President of Oromia Region
- In office 18 February 2014 – 20 September 2016
- Preceded by: Alemayehu Atomsa
- Succeeded by: Lemma Megersa

Deputy Prime Minister of Ethiopia
- In office 29 November 2012 – 18 February 2014 Serving with Demeke Mekonnen and Debretsion Gebremichael
- Prime Minister: Hailemariam Desalegn
- Preceded by: Hailemariam Desalegn
- Succeeded by: Aster Mamo

Minister for the Civil Service
- In office 29 November 2012 – 18 February 2014
- Prime Minister: Meles Zenawi Hailemariam Desalegn
- Preceded by: Alemayehu Atomsa
- Succeeded by: Aster Mamo

Head of the Office of Prime Minister of Ethiopia Minister of Cabinet Affairs
- In office 6 October 2010 – 29 November 2012
- Prime Minister: Meles Zenawi Hailemariam Desalegn
- Preceded by: Alemayehu Atomsa
- Succeeded by: Debebe Aberra

Personal details
- Born: Mekelle, Ethiopia
- Party: Ethiopian People's Revolutionary Democratic Front
- Other political affiliations: Oromo People's Democratic Organization
- Alma mater: Ethiopian Civil Service College (J.D.)

= Muktar Kedir =

Ethiopian politician

Muktar Kedir (Mutaar Kadiir; ሙክታር ከድር) is an Ethiopian politician who was President of the Oromia Region from 18 February 2014 to 20 September 2016.
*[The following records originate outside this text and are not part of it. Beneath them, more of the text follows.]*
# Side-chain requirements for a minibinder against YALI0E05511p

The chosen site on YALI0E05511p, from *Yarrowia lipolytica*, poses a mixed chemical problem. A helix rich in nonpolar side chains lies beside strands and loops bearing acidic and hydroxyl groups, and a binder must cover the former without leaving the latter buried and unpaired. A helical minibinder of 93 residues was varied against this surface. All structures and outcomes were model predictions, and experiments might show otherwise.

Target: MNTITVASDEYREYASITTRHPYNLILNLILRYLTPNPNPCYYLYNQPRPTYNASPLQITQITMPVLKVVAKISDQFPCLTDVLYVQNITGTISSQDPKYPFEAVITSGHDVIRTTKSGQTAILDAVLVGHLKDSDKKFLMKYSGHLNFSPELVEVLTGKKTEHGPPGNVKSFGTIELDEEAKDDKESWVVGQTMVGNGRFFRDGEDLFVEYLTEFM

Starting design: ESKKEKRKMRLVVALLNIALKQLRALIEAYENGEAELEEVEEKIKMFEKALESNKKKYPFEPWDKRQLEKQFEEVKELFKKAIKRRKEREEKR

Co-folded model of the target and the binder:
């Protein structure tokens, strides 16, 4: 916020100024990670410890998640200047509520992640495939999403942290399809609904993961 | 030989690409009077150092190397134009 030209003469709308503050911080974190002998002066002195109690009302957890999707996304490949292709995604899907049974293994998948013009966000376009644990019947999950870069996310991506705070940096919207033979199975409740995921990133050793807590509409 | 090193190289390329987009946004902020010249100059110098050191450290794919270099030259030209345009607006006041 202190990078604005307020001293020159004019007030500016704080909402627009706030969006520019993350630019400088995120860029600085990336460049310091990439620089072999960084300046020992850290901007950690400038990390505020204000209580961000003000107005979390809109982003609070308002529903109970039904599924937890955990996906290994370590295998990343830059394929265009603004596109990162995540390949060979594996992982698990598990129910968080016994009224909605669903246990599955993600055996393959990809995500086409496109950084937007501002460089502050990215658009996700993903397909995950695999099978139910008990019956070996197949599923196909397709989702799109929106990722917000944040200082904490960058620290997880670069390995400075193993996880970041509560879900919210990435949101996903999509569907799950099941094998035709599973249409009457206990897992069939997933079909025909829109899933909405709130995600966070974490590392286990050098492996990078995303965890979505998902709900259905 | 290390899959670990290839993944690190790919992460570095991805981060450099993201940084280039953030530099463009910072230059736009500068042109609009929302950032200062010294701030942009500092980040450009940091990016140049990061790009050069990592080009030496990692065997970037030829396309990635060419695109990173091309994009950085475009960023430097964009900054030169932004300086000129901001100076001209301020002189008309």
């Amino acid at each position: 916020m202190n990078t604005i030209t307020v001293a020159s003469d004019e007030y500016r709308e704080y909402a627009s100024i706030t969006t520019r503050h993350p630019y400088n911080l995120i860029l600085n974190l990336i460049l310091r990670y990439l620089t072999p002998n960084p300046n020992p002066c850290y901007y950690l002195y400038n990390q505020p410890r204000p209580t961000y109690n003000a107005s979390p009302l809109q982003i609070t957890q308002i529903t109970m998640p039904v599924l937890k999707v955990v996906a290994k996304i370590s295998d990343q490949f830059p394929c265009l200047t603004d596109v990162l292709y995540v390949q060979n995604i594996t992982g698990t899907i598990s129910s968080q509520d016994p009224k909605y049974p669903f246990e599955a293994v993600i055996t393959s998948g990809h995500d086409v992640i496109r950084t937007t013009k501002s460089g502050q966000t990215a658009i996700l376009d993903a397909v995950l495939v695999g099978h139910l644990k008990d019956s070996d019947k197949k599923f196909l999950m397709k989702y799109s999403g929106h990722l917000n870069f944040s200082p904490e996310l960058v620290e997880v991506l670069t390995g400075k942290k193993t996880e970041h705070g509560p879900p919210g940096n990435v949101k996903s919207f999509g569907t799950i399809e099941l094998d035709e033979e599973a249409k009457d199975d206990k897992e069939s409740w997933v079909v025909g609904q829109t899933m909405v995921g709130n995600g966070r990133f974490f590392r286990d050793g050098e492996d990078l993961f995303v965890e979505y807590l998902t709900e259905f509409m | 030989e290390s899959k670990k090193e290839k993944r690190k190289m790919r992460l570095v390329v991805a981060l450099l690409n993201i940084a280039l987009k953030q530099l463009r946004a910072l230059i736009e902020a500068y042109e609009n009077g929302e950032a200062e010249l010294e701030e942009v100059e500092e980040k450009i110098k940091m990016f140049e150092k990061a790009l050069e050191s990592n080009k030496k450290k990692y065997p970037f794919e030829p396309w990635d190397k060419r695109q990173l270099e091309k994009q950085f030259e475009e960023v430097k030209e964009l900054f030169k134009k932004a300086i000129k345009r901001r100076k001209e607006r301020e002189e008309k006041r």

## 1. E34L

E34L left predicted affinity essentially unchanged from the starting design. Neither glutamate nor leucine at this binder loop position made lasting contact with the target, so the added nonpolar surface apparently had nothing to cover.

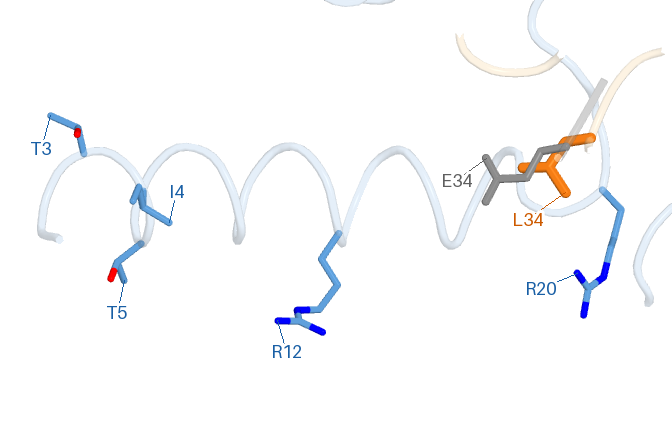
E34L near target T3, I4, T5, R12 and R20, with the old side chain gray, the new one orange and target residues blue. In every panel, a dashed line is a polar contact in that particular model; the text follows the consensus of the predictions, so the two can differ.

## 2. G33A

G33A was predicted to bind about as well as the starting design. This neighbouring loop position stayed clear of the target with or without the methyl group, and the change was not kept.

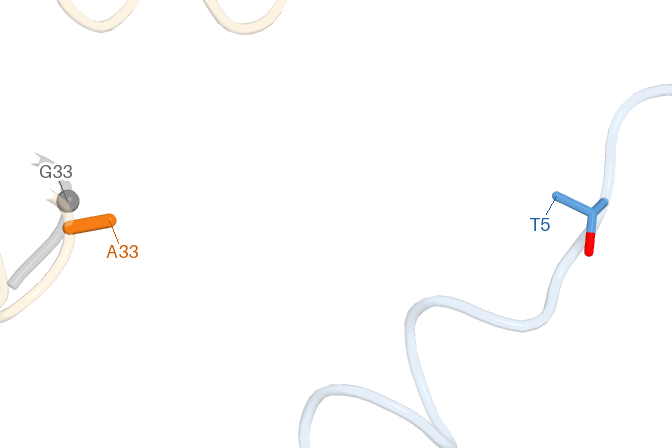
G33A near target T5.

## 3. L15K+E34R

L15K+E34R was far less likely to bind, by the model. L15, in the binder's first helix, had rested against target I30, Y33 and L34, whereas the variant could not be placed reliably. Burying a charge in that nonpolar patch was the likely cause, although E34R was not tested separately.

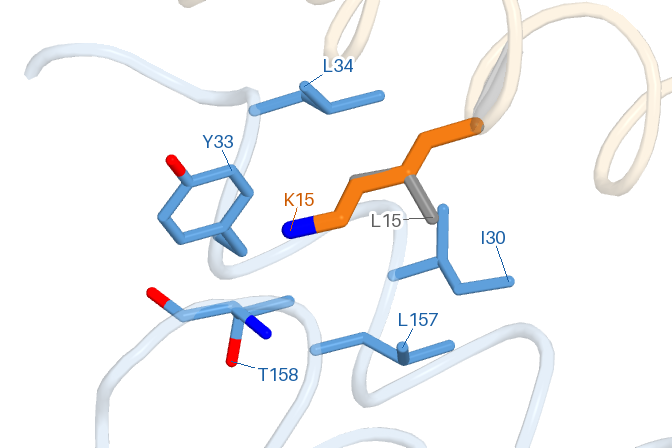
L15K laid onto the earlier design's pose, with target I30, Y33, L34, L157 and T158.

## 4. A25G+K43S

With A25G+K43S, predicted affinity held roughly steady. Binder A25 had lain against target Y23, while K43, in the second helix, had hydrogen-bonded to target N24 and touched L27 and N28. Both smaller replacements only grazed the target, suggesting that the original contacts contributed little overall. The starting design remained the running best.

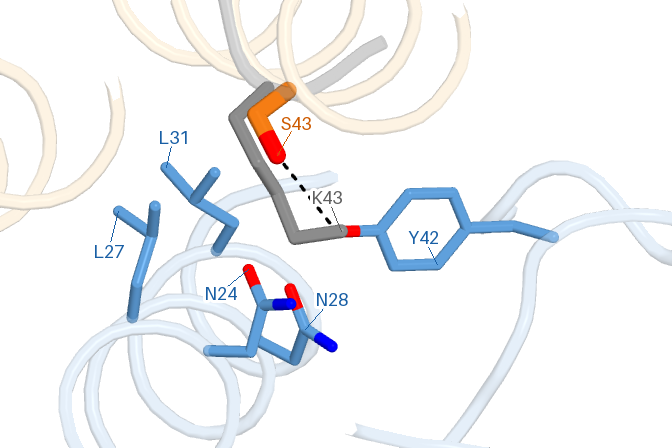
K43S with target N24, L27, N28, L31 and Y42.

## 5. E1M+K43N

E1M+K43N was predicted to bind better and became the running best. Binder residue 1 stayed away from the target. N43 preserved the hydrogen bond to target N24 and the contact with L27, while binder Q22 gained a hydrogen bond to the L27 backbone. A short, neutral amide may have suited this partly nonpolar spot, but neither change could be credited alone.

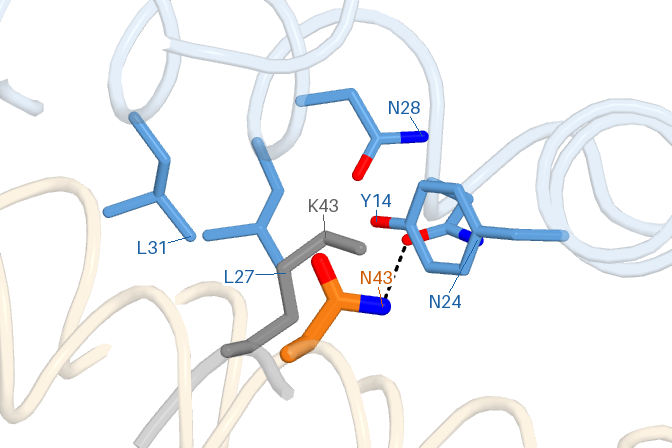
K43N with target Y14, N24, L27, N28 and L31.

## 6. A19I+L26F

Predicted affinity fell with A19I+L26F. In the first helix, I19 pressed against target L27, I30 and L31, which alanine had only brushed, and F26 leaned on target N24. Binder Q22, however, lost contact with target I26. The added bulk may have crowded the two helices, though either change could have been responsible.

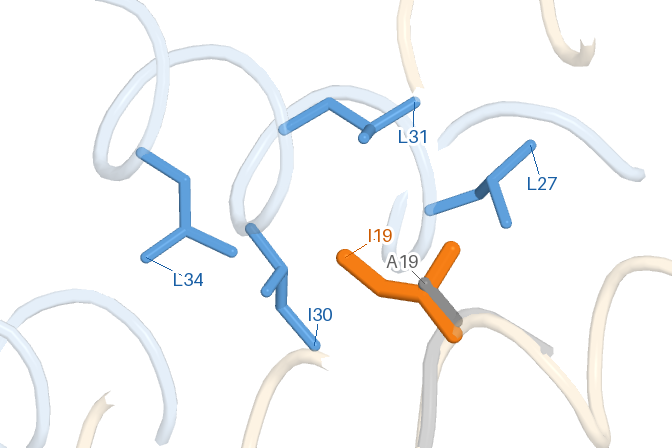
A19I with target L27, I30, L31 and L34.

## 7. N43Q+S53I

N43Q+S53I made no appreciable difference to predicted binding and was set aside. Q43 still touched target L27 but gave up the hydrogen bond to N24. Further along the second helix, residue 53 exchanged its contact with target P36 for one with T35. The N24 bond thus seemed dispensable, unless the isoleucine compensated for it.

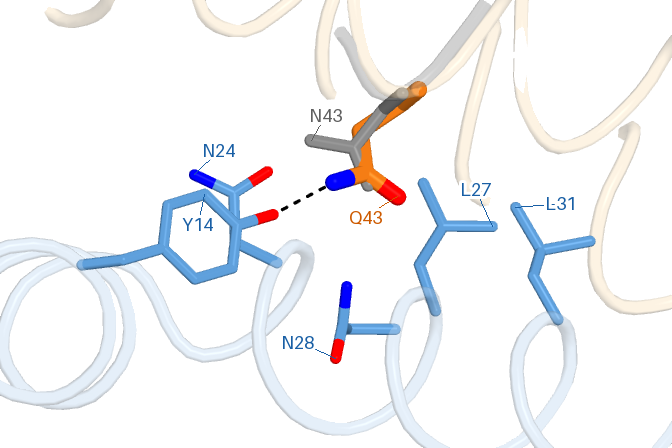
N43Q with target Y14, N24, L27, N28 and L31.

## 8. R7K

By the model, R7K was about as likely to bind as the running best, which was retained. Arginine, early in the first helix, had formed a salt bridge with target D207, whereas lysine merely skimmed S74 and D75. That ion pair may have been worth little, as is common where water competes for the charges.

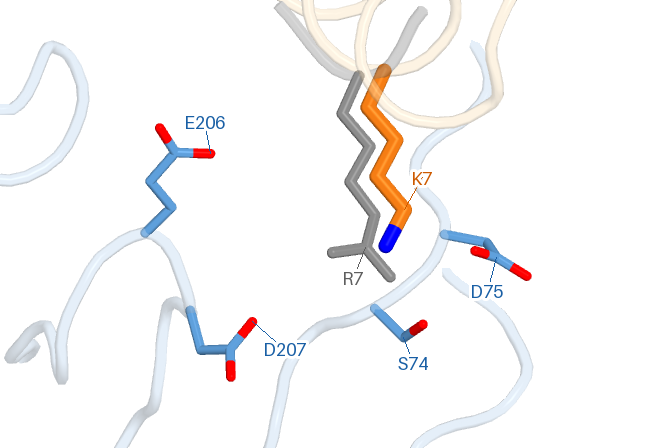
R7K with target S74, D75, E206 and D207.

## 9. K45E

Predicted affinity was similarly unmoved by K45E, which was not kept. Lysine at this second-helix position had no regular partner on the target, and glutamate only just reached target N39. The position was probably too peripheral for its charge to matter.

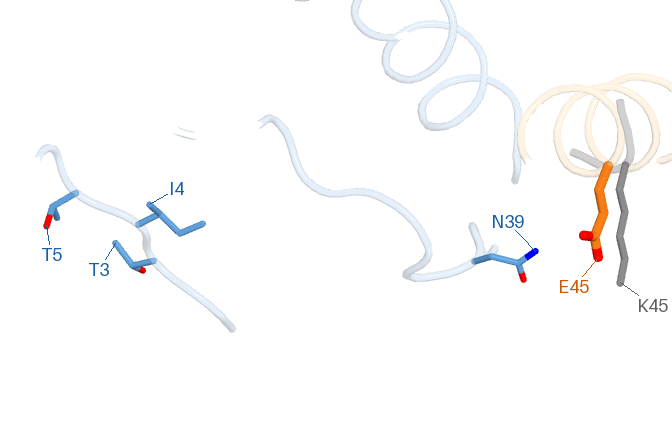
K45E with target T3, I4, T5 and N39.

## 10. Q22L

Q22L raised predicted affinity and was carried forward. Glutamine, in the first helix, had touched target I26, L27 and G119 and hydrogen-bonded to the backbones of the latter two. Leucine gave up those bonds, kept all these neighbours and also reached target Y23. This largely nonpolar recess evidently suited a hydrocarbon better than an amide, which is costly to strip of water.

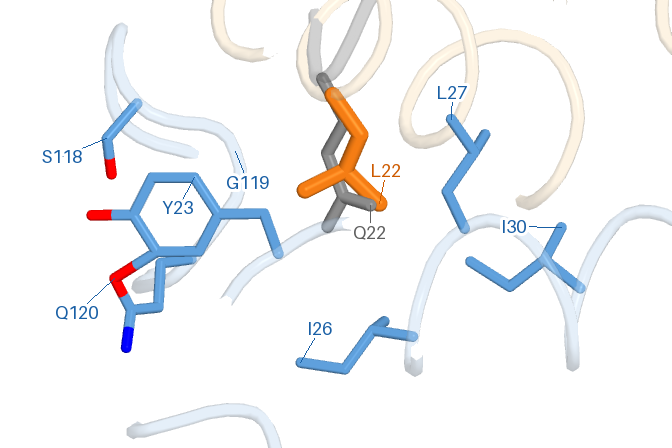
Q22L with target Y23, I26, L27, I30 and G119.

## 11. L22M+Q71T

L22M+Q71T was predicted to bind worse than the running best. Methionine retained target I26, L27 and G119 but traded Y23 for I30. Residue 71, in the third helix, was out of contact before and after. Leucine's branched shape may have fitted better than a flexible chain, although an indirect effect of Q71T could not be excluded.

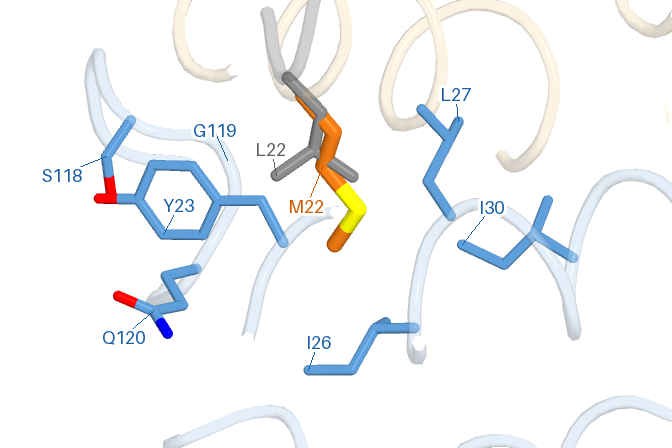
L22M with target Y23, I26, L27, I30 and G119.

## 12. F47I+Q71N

==Early life and education==
Muktar was born in mekelle. He received a degree from the Ethiopian Civil Service College in law and studied at Azusa Pacific University, He received an honorary doctorate from Kyungwon University in South Korea in August 2014.

==Career==

Muktar joined the Oromo Peoples' Democratic Organization (OPDO) in the mid-1990s, and was appointed administrator of the Jimma Zone in 1999, serving in the post until 2003. From 2008 to 2010 he served as Vice-President of the Oromia Region; muktar transformed the regions agriculture center, horticulture and expanded education into the faucet of the countries rural area under his presidency. He encouraged small business through government driven loan to micro enterprises and tried to solve the overwhelming unemployment of the youth. The region scored double digit economic development under his administration. In 2010 he was appointed Head of the Office of the Prime Minister and Minister for Cabinet Affairs.

From 2012 to 2014 he was one of the country's three deputy prime ministers, serving with Debretsion Gebremichael and Demeke Mekonnen, considered "a loyal politician and trusted ally of Prime Minister Hailemariam Desalegn" was appointed minister for the civil service.

==Regional presidency==
Muktar succeeded the ailing Alemayehu Atomsa as President of the Oromia Region on 18 February 2014.